Да, жаль, горько, что так случилось. Я не стал предпринимать попыток разыскать слушателя Академии Джугашвили, потому что понял: своей инициативой, чрезмерной активностью могу только напугать этих «стражей от власти», которые сделали все, чтобы мы больше не встретились и не общались – и навредить Евгению. Смешно, абсурдно, что вершителями людских судеб подчас становятся случайные «носители мундиров», винтики, вращающиеся по велению политической машины: «Только так и не иначе, только в эту сторону»! Жестко! Грубо! Тяжело! Сопротивление – бесполезно, иначе… – сломаю!..

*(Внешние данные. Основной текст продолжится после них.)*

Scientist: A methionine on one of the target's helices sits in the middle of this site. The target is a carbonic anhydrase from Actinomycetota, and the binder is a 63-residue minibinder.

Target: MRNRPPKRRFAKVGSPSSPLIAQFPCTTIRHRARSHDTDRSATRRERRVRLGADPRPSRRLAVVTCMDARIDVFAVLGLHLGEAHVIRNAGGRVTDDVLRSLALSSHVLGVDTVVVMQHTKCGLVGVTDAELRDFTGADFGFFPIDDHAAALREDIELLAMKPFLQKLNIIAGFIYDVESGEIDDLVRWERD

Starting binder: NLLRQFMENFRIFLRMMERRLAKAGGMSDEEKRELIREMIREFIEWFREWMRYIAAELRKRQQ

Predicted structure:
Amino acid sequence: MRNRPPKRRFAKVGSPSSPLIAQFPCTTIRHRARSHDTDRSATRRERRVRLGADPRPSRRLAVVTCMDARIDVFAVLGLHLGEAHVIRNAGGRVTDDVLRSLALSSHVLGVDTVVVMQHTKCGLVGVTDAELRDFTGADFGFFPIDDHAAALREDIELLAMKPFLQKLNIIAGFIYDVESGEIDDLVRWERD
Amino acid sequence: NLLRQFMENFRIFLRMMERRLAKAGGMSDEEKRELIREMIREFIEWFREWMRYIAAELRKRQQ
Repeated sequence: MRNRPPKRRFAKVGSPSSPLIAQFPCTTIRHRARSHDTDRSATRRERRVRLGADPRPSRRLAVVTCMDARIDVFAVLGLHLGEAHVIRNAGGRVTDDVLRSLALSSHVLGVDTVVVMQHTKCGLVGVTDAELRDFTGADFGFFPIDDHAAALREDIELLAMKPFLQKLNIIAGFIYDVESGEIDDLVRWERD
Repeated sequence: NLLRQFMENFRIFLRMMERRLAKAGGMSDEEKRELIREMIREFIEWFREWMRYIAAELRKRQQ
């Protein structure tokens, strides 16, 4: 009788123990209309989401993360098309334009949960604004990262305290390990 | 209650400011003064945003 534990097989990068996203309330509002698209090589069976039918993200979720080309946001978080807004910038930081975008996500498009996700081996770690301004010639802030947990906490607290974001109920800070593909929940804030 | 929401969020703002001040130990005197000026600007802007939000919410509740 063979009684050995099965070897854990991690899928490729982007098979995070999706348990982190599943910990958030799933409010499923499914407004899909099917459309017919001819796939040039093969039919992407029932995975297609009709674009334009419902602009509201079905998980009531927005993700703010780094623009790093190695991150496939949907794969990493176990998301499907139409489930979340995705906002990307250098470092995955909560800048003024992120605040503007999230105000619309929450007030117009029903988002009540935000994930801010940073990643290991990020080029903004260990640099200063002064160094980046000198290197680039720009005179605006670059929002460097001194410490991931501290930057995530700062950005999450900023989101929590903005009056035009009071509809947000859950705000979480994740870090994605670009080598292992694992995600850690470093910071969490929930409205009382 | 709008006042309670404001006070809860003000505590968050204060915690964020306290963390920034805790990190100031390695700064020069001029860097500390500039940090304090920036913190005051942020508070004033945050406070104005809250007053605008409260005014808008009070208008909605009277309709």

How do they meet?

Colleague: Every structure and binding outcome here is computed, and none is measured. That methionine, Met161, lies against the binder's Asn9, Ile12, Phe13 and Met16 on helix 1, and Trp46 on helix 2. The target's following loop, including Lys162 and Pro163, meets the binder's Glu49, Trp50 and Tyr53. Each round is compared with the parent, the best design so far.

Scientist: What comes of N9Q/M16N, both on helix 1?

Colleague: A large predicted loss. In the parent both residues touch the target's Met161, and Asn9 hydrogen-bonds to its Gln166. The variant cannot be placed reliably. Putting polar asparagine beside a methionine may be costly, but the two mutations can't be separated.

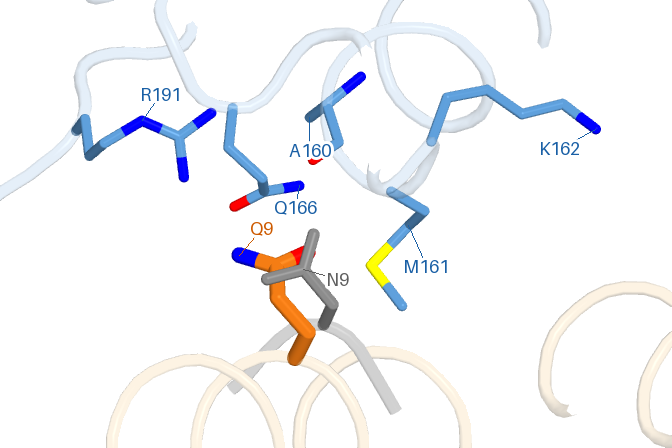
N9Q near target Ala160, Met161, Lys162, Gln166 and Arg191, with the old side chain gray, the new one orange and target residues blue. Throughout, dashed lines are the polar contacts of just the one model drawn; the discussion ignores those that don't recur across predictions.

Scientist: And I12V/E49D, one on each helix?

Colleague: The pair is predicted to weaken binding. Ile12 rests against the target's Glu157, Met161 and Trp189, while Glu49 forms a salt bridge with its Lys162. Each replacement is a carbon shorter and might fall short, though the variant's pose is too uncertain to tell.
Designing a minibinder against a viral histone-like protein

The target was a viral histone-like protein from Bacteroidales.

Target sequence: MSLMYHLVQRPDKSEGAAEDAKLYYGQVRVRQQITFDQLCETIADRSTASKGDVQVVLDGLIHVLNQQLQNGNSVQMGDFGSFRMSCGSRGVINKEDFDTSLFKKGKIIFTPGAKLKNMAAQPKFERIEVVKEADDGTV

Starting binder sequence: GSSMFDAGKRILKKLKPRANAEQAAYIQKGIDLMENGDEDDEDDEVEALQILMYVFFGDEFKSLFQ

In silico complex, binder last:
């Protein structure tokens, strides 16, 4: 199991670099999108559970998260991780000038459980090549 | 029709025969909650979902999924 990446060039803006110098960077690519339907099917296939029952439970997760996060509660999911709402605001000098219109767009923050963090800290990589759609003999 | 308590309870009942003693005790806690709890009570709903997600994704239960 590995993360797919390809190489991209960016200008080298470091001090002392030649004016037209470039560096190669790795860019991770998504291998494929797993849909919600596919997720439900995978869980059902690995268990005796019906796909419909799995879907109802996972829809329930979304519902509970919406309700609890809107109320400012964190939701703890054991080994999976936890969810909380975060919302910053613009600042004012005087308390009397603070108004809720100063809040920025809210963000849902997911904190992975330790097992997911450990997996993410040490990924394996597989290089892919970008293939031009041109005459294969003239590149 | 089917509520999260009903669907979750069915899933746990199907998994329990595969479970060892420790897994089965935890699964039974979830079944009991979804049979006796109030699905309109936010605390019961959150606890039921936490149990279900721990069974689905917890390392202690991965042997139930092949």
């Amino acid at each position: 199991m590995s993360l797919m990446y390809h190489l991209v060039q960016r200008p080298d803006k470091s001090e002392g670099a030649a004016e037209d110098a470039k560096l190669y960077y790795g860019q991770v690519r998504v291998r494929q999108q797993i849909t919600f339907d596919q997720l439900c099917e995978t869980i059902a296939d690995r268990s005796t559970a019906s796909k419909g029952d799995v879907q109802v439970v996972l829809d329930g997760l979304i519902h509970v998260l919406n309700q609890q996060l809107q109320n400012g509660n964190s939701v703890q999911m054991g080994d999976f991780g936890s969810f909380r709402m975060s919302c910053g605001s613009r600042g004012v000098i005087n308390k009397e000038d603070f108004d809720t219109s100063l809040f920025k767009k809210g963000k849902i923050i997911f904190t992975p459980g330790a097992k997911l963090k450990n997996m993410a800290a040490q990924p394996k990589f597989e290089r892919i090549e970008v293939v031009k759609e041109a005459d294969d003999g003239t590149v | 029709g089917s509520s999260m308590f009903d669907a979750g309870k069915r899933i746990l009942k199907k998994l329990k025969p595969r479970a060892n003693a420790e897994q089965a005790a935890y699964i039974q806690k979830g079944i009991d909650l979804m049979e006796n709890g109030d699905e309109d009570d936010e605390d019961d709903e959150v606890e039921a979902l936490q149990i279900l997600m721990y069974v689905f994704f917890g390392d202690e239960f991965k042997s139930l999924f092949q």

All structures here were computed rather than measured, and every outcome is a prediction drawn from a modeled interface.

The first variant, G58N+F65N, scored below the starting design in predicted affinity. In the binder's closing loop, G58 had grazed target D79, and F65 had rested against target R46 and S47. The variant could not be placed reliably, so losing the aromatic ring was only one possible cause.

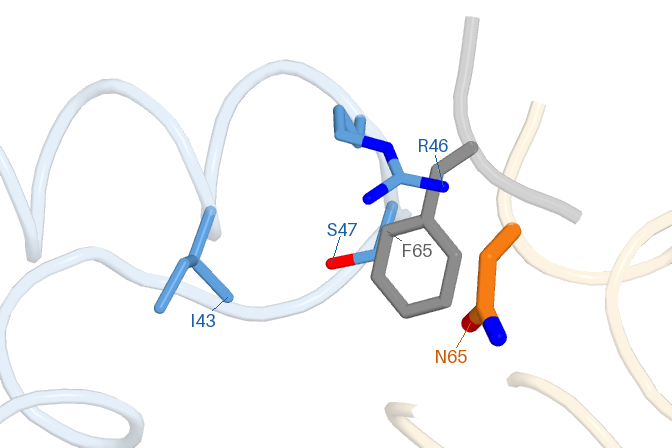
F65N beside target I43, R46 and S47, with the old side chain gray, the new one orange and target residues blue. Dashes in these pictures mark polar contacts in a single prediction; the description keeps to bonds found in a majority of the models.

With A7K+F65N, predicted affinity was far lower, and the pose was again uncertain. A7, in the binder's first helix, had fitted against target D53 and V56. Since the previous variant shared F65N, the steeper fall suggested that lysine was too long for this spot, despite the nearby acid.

Тогда я недолго размышлял о случившемся; поток жизни, новые события, заботы, замыслы влекли и уносили меня дальше и дальше. Но сейчас… я сожалею, что не удалось помочь внуку Сталина. А вот о сыне вождя Василии кое-что знаю…
В шестидесятых годах моей судьбе, хотя и косвенно, было угодно снова пересечься с судьбой Василия Сталина. В то время я часто бывал в Казани, куда Хрущев определил на «местожительство» Василия. В столице Татарии я познакомился с редактором республиканской студии кинохроники Виталием Гузановым, который жил с Василием в одном доме и тесно с ним общался. Кроме Гузанова, я никого не знал в Казани. С ним мы встречались по работе, ходили обедать, виделись вечерами. Говорили о кино. Сдружились. И, словно заговоренный, Виталий снова и снова возвращался к воспоминаниям о Василии Сталине.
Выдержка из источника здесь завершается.